Least do we realize that we would look the way we are, and an expression on our face is actually the reflection of what we are from within? We can camouflage the exterior, but what can we do to the interior. Our goodness or badness, generosity or animosity, or love or hatred, all show somewhere here or somewhere there on our bodies. If we are good from within, our face reflects a mesmerizing state of goodness; if we are not, we clearly show it through our expressions.
It is this body we always give a helping, and not to what lies beneath it. This way we only answer some deep-rooted anxieties in our psychology, and do not provide a solution to them. We keep on spinning answers for these anxieties, until we run out of them as we advance in age. Try as you might, you can’t camouflage old age. We fail to achieve ageless beauty. The reason being that we failed to recognize it when we were young. Ageless beauty, says Ayurveda, comes from within.

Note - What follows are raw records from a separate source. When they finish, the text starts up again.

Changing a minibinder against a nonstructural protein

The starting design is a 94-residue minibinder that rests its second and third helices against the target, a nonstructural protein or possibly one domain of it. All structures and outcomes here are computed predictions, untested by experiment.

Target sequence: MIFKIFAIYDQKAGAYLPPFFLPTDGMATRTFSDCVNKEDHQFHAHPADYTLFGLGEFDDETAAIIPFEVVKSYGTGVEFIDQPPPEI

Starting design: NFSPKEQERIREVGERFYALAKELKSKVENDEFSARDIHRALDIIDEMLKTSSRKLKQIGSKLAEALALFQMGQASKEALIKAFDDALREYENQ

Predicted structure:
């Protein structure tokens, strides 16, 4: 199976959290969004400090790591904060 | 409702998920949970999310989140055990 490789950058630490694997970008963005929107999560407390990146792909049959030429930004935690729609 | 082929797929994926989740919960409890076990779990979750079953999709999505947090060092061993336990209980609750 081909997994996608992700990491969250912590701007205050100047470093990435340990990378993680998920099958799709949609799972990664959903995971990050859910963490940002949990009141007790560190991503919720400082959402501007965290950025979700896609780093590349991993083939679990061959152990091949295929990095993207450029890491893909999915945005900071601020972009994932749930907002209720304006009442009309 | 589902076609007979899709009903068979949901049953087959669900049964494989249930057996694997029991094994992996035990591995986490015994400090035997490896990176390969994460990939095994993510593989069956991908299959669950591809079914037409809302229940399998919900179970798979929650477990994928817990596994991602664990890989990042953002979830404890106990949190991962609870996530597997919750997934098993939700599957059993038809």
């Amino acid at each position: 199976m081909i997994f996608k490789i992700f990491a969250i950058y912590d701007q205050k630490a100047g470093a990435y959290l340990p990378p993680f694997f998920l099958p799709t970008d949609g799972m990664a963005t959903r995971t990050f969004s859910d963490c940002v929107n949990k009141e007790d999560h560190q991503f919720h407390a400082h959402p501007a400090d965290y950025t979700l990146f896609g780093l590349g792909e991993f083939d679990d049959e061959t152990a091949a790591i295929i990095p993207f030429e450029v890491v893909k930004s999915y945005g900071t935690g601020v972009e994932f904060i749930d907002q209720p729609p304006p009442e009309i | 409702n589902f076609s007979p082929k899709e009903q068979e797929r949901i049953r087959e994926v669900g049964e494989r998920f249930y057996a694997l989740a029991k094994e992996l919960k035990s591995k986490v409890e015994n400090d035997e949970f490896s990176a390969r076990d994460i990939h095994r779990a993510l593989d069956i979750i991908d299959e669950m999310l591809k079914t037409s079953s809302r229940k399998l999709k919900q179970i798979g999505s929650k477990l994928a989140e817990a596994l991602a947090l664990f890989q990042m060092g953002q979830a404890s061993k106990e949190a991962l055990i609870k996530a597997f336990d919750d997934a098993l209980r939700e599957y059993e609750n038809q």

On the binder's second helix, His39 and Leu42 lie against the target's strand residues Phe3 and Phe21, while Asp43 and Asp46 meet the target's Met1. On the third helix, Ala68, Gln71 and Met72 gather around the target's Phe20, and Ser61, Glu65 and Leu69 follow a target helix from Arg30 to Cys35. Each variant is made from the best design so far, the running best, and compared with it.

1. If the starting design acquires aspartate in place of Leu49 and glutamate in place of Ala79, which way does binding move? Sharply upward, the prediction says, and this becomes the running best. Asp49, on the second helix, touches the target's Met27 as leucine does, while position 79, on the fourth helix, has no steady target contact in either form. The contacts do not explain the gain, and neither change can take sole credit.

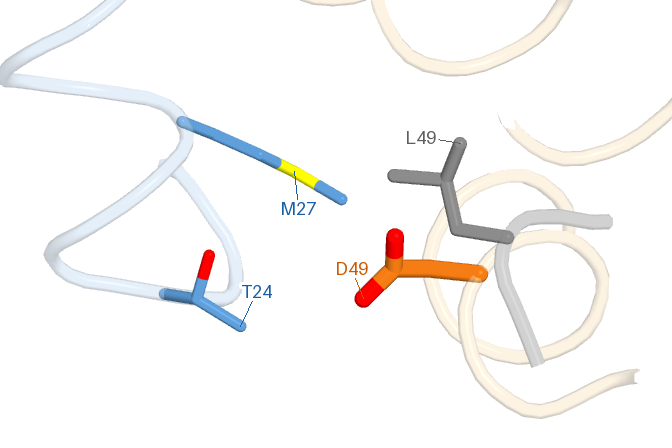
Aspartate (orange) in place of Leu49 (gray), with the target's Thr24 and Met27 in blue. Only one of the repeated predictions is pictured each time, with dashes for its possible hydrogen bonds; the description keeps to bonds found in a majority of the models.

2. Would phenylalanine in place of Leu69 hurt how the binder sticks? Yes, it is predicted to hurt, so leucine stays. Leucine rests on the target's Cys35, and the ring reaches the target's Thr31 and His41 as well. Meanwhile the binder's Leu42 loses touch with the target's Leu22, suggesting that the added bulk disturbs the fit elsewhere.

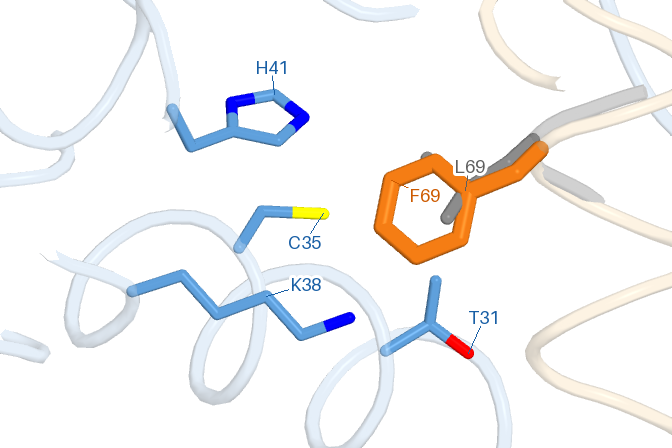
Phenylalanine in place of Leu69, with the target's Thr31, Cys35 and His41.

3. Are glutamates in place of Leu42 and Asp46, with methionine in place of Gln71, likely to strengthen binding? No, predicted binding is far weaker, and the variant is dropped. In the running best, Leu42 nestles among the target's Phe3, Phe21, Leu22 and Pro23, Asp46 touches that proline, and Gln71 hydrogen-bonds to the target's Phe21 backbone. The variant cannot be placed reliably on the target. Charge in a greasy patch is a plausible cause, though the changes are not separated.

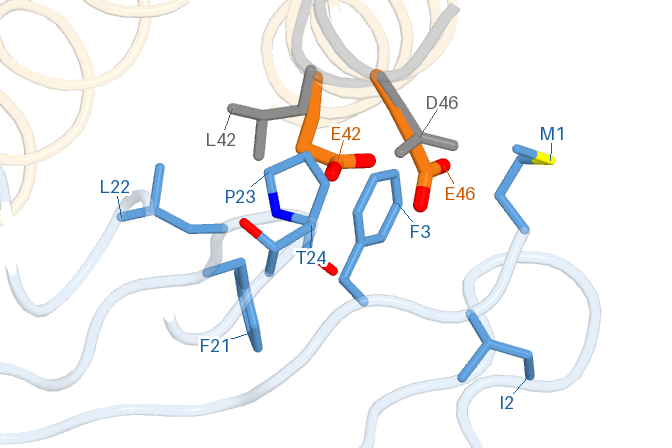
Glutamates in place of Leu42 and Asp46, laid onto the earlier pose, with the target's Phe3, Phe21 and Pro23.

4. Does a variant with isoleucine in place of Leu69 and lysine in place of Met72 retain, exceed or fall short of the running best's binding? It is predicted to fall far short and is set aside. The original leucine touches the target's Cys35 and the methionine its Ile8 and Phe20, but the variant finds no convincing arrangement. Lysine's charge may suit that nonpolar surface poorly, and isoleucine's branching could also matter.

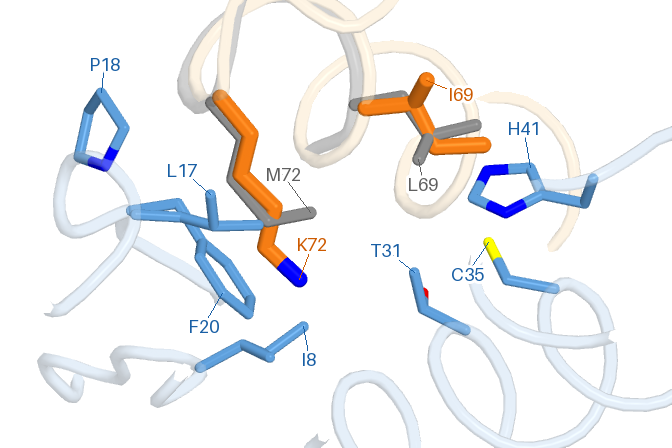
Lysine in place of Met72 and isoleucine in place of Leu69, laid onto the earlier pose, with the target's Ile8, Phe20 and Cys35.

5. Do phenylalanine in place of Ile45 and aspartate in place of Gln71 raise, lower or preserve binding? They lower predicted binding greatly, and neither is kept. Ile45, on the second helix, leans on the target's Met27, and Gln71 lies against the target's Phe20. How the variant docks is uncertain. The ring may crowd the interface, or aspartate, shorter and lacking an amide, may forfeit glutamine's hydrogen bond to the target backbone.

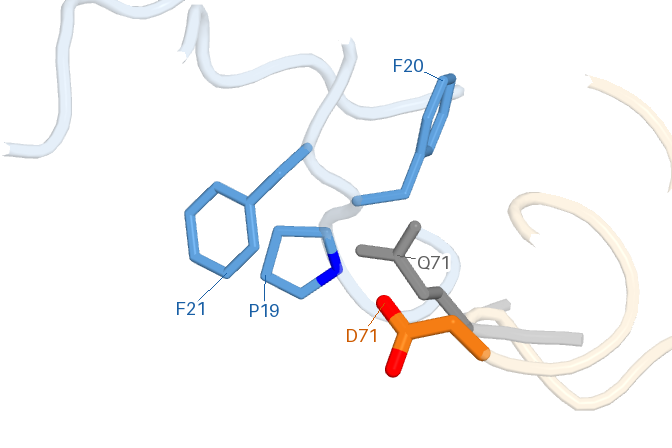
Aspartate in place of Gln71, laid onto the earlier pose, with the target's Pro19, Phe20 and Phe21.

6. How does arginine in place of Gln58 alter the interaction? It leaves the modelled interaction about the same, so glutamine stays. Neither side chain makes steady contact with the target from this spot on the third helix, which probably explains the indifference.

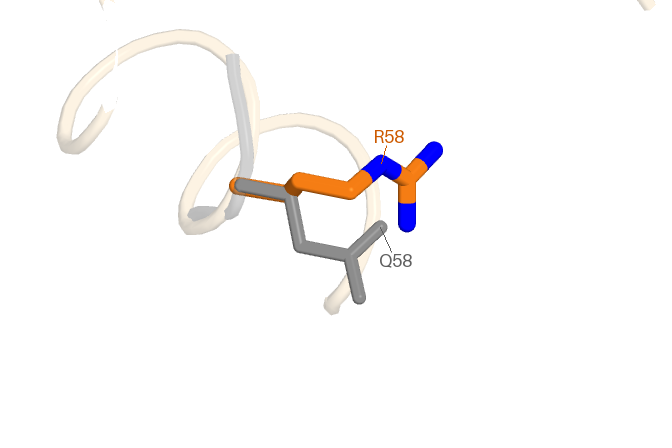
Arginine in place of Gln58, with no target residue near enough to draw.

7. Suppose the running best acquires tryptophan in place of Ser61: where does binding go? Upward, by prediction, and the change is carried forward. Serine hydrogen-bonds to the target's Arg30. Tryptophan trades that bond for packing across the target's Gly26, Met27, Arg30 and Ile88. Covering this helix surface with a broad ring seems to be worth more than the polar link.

Ayurveda values inner beauty as much as it does value outer beauty. Beauty, it adds, is based on good health. What is more important is that whenever Ayurveda recommends an external application to enhance your looks, it always has some degree of effect that it exerts internally on you. Henna, for example, is a hair-coloring agent and vitalizer for of us, but when it remains on the scalp and remains in contact for long; it does more to our internal health than what meets the eye. Lifestyle changes, another thing Ayurveda recommends, make you look good naturally than become good artificially. Haven’t you ever come across simple-looking, down-to-earth people who impress upon, and look good to you, in the first very instance? They are the ones who carry an inner, positive influence as a beautiful mark on their faces. Beauty is nothing but a mindset, and you are actually a positive or a negative mindset when you look beautiful, or do not.